Data entries
▬▬▬▬▬▬▬▬▬▬

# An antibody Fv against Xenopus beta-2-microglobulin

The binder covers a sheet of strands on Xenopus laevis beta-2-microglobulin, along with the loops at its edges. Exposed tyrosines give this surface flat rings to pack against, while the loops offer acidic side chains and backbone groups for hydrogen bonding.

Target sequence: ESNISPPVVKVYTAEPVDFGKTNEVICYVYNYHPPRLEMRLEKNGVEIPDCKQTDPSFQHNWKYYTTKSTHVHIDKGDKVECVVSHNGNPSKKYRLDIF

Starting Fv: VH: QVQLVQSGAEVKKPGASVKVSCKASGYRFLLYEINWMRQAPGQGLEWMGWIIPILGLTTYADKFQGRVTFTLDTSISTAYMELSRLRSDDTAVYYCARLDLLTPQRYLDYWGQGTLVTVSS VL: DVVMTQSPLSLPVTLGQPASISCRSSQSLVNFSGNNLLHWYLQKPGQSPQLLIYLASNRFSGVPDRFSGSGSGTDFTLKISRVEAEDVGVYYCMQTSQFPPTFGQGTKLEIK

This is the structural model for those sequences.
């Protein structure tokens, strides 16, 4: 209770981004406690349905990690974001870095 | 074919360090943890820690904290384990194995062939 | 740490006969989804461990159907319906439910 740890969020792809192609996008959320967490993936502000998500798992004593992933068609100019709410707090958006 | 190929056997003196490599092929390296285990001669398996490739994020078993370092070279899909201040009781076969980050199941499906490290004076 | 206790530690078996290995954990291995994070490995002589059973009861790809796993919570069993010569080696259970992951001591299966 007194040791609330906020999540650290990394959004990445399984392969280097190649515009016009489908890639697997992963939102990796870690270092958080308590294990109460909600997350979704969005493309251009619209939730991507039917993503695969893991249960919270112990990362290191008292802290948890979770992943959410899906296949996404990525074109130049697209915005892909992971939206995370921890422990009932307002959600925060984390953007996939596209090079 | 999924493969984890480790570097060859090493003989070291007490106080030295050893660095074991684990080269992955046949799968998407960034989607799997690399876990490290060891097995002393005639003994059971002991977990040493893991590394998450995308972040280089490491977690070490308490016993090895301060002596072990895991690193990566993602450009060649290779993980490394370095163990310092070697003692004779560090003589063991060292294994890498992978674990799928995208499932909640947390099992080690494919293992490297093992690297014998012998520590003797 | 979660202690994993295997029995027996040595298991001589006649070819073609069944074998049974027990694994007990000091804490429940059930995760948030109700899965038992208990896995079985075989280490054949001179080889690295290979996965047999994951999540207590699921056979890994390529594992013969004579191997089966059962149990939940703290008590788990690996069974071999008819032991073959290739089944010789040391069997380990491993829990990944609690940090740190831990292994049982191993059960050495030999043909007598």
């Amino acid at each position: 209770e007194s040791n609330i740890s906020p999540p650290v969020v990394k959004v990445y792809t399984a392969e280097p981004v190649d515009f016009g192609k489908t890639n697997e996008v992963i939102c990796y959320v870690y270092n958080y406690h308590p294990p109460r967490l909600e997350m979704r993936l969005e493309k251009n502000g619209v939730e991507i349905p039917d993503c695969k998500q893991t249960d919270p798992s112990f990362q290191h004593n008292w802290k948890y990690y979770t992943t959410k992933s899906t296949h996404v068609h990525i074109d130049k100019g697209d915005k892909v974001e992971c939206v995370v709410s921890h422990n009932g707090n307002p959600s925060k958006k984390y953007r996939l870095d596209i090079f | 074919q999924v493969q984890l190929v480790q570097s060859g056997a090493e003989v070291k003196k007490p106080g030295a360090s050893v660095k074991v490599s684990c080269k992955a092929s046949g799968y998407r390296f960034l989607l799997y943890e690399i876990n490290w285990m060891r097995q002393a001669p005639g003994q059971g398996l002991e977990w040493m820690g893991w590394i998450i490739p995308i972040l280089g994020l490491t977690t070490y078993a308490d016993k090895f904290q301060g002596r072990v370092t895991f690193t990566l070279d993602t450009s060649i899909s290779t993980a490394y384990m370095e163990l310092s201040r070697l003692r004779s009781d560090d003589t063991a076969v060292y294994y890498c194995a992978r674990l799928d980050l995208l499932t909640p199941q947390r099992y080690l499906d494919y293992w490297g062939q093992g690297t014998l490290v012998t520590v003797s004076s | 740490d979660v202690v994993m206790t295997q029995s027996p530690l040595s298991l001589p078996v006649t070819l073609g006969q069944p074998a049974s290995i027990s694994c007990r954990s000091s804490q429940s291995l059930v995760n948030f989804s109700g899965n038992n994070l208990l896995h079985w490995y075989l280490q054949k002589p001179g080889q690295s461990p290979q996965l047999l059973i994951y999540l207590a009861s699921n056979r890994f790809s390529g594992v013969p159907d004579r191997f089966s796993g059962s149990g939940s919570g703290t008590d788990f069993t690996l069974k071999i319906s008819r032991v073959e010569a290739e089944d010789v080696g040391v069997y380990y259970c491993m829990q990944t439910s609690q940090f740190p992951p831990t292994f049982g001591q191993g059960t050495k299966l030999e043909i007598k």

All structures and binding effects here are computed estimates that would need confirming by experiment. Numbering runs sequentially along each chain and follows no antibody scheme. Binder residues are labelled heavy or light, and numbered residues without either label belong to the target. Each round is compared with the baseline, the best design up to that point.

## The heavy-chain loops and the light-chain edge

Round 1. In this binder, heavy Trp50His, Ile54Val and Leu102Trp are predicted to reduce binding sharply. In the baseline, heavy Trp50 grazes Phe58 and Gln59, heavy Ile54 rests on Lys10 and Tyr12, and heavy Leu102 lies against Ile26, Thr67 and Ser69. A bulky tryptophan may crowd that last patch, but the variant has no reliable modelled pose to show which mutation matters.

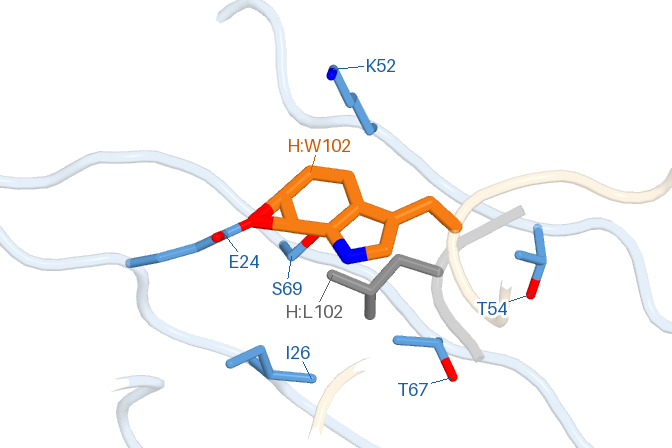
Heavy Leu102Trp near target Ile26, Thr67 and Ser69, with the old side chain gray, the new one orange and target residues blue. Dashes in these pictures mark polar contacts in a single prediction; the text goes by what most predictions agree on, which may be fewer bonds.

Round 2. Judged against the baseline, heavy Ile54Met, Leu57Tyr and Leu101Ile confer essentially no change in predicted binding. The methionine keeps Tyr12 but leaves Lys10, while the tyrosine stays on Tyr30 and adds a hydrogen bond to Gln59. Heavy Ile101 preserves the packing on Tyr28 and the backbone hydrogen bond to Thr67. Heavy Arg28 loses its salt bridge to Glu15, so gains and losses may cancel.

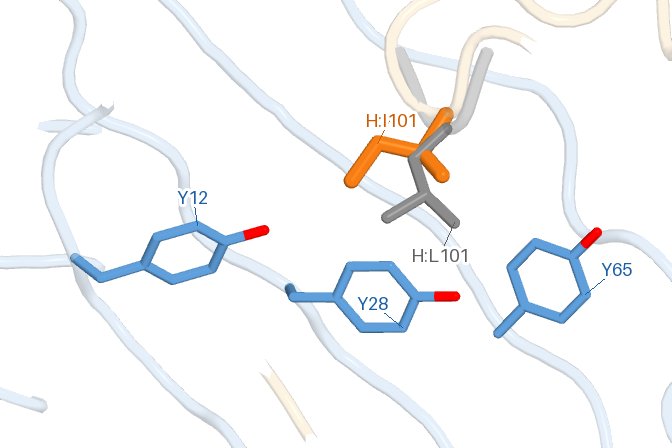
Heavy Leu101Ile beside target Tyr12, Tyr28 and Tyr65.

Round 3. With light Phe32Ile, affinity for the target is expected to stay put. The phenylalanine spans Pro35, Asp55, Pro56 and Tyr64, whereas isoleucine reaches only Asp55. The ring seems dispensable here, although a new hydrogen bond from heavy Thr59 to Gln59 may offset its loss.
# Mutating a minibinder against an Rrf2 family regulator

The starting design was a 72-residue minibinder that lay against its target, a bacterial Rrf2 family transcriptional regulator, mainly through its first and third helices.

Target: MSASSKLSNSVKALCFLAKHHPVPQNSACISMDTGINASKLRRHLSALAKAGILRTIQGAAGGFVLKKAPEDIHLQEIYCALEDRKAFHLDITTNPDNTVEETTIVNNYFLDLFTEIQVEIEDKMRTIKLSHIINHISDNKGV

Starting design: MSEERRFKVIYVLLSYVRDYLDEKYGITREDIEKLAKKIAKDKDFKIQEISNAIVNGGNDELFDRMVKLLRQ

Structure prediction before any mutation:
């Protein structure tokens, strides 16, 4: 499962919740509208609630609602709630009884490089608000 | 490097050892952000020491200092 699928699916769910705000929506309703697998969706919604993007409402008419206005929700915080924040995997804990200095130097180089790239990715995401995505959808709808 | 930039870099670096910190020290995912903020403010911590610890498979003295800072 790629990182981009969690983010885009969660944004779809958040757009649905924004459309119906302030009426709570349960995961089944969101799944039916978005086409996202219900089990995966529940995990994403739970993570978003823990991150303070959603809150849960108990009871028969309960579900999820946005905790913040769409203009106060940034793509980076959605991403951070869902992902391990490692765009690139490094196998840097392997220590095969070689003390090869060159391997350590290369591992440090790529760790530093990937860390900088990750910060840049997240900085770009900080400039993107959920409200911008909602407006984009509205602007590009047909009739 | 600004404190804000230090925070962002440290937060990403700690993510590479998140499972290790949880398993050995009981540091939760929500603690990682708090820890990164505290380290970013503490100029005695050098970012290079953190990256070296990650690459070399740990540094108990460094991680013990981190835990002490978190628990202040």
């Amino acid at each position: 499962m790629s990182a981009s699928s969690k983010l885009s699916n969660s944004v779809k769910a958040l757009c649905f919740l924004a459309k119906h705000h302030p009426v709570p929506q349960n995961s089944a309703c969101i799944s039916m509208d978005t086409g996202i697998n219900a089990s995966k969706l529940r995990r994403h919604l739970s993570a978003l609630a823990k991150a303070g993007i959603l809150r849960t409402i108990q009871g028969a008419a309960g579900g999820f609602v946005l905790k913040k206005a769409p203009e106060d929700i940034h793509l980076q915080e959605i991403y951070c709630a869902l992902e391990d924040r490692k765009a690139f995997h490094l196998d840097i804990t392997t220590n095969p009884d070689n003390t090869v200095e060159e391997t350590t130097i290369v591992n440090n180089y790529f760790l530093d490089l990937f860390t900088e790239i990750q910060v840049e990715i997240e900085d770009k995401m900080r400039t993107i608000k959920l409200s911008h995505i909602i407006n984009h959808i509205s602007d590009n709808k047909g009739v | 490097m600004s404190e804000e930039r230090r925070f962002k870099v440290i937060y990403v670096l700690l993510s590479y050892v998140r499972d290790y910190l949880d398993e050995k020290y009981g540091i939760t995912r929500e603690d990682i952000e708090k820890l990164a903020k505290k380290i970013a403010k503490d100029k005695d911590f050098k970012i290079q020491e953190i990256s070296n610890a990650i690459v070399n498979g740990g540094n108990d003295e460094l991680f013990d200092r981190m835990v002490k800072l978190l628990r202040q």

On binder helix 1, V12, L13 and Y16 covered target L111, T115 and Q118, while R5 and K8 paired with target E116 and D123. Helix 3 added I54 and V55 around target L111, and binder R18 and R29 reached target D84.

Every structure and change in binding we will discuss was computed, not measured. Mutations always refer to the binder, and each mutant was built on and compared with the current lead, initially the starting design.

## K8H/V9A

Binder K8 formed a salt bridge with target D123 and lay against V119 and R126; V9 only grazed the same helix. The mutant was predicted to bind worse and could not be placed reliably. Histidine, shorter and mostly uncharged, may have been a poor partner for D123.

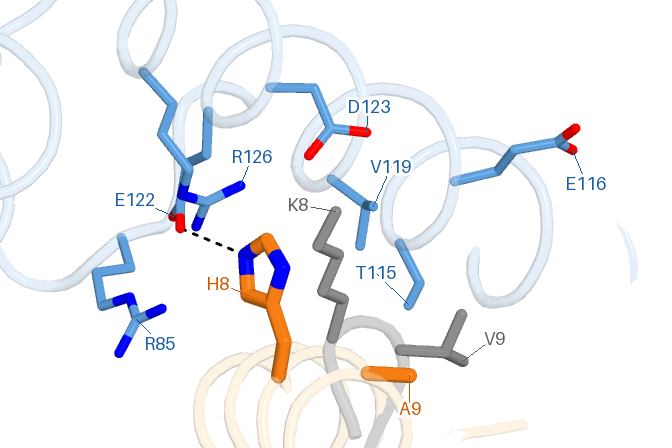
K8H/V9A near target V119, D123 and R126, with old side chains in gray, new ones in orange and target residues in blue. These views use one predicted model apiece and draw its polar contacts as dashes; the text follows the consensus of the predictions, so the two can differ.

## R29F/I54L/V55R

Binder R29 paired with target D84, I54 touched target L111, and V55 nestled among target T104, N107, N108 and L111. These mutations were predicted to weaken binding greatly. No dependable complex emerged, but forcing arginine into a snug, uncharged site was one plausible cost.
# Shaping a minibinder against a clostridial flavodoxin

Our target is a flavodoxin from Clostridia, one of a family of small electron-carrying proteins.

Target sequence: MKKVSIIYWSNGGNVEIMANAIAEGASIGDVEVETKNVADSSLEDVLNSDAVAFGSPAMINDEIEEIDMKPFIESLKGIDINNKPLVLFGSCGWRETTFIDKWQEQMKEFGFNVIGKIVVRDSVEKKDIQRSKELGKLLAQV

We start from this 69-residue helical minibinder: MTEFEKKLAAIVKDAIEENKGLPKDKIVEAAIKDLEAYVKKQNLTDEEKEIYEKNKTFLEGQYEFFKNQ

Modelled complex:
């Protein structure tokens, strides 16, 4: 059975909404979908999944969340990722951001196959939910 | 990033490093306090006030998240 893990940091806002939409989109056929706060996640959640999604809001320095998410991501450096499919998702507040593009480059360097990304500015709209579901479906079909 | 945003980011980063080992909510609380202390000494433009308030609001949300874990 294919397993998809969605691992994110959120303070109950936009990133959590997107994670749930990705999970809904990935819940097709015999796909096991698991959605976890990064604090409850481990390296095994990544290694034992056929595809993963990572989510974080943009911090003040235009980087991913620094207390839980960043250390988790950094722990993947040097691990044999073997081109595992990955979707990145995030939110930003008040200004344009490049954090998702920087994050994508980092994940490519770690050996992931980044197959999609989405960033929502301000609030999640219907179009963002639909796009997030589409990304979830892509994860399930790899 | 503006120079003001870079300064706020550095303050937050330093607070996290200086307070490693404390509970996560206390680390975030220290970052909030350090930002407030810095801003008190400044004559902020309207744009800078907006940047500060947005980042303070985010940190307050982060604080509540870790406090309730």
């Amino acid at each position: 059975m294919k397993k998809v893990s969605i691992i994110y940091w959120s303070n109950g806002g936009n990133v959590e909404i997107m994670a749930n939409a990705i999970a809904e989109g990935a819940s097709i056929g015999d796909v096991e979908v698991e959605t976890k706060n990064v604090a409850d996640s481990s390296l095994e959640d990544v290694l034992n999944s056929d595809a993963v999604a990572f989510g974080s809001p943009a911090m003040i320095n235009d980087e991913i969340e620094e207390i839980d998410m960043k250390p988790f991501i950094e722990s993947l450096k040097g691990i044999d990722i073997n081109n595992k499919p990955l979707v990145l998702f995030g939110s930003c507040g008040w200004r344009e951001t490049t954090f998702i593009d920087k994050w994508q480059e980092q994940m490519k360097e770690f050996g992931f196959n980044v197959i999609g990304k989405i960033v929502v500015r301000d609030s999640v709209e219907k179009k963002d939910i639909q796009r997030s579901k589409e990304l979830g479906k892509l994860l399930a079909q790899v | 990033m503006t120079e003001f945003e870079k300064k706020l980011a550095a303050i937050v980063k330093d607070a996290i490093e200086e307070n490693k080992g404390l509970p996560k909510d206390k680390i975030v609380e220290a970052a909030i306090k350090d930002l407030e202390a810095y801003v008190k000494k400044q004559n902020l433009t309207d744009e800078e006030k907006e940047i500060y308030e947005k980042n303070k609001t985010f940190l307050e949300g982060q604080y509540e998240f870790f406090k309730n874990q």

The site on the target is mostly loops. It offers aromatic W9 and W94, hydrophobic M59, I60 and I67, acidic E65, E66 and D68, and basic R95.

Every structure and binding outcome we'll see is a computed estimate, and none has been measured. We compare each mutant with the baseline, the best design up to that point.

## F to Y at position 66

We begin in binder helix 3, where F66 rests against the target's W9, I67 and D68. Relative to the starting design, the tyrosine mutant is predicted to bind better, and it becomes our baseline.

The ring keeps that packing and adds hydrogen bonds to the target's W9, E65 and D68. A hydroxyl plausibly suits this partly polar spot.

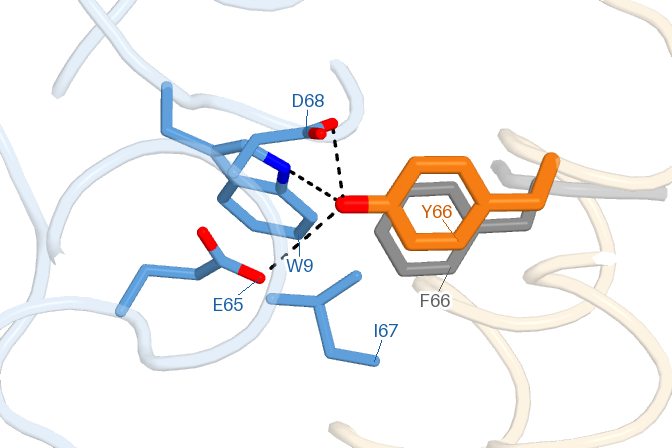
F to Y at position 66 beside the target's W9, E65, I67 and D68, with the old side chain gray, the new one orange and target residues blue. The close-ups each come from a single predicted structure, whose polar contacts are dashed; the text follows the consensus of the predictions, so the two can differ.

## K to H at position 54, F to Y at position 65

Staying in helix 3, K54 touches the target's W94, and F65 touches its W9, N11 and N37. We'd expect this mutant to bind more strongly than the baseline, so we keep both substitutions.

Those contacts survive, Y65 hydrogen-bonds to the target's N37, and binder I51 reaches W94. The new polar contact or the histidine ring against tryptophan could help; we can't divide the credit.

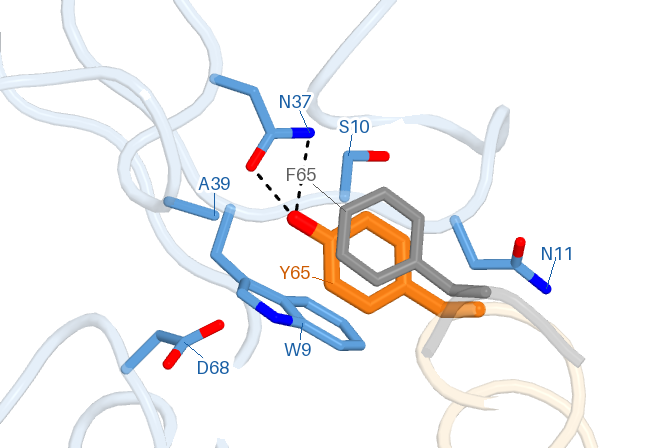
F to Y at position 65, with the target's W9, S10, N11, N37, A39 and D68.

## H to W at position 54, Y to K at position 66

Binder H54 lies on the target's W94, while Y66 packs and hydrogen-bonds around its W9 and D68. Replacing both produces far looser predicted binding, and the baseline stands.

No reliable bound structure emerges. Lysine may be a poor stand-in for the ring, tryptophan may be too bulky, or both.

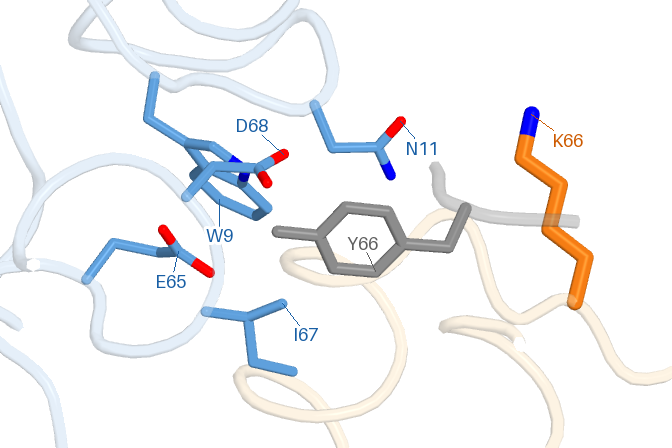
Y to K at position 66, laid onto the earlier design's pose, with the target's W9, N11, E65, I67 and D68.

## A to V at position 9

▬▬▬▬▬▬▬▬▬▬

Exact copy, no pictures. Write out the lines in the entries above, starting with the line with "Round 1. In" and going on through the line with "Heavy Leu102Trp near", keeping both.

[YOUR RESPONSE]
Round 1. In this binder, heavy Trp50His, Ile54Val and Leu102Trp are predicted to reduce binding sharply. In the baseline, heavy Trp50 grazes Phe58 and Gln59, heavy Ile54 rests on Lys10 and Tyr12, and heavy Leu102 lies against Ile26, Thr67 and Ser69. A bulky tryptophan may crowd that last patch, but the variant has no reliable modelled pose to show which mutation matters.

Heavy Leu102Trp near target Ile26, Thr67 and Ser69, with the old side chain gray, the new one orange and target residues blue. Dashes in these pictures mark polar contacts in a single prediction; the text goes by what most predictions agree on, which may be fewer bonds.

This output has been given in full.